* Collected data *

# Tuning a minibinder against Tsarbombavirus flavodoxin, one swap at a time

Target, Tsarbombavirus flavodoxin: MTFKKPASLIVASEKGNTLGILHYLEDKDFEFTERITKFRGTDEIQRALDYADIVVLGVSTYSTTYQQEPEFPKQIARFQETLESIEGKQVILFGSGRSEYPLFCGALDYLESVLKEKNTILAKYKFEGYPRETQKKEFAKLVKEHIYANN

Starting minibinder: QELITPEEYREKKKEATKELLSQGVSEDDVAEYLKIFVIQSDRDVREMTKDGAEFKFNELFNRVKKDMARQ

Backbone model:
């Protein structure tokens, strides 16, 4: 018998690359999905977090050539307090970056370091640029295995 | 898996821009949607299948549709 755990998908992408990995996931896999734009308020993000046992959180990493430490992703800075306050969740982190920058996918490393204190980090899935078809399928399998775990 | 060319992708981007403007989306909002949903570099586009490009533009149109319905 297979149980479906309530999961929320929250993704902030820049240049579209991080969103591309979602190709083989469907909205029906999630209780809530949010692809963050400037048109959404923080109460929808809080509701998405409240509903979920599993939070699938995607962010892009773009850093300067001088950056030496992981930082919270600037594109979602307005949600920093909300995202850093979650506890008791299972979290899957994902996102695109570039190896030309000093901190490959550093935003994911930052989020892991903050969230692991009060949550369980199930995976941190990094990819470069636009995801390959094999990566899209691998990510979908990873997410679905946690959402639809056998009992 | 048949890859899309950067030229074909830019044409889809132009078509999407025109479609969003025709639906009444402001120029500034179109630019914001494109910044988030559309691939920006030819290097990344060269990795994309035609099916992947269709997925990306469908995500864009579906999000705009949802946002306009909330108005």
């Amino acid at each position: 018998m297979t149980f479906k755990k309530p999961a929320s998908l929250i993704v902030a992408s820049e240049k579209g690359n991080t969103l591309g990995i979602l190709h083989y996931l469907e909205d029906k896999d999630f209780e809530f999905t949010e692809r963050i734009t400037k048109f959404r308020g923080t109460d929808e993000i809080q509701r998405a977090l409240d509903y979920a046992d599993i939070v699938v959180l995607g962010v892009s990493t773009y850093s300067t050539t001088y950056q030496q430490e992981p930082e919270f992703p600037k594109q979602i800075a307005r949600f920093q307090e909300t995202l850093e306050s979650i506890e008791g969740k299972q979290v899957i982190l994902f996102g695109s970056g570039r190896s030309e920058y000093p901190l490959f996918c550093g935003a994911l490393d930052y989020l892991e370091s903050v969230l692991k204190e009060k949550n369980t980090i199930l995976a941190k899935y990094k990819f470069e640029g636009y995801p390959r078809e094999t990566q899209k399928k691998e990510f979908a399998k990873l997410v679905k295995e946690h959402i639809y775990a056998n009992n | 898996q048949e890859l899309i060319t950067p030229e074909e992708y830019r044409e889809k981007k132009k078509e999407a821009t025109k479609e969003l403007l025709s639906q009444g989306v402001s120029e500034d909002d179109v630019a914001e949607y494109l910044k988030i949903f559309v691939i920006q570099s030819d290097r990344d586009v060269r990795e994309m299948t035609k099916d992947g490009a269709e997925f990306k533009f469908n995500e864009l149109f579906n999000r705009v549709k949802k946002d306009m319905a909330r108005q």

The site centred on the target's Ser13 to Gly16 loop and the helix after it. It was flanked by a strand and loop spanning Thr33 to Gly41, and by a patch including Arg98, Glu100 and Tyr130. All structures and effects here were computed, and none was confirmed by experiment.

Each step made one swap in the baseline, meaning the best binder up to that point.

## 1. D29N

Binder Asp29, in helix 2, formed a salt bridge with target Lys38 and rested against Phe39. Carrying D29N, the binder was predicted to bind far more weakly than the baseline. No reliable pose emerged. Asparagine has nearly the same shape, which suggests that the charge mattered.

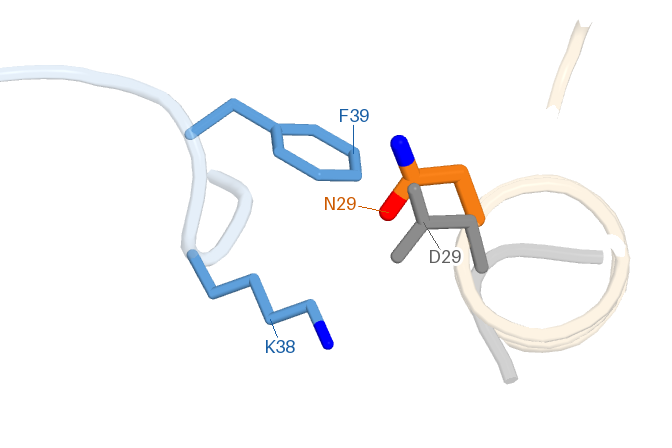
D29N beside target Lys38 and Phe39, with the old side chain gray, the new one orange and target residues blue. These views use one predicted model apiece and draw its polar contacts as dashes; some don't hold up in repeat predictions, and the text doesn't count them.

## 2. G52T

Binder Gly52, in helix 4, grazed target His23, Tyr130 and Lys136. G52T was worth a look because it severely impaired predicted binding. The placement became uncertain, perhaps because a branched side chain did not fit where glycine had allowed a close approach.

* Task description *
Select every line above that contains the word "baseline", and copy it.

* Response area *
Each step made one swap in the baseline, meaning the best binder up to that point.
Binder Asp29, in helix 2, formed a salt bridge with target Lys38 and rested against Phe39. Carrying D29N, the binder was predicted to bind far more weakly than the baseline. No reliable pose emerged. Asparagine has nearly the same shape, which suggests that the charge mattered.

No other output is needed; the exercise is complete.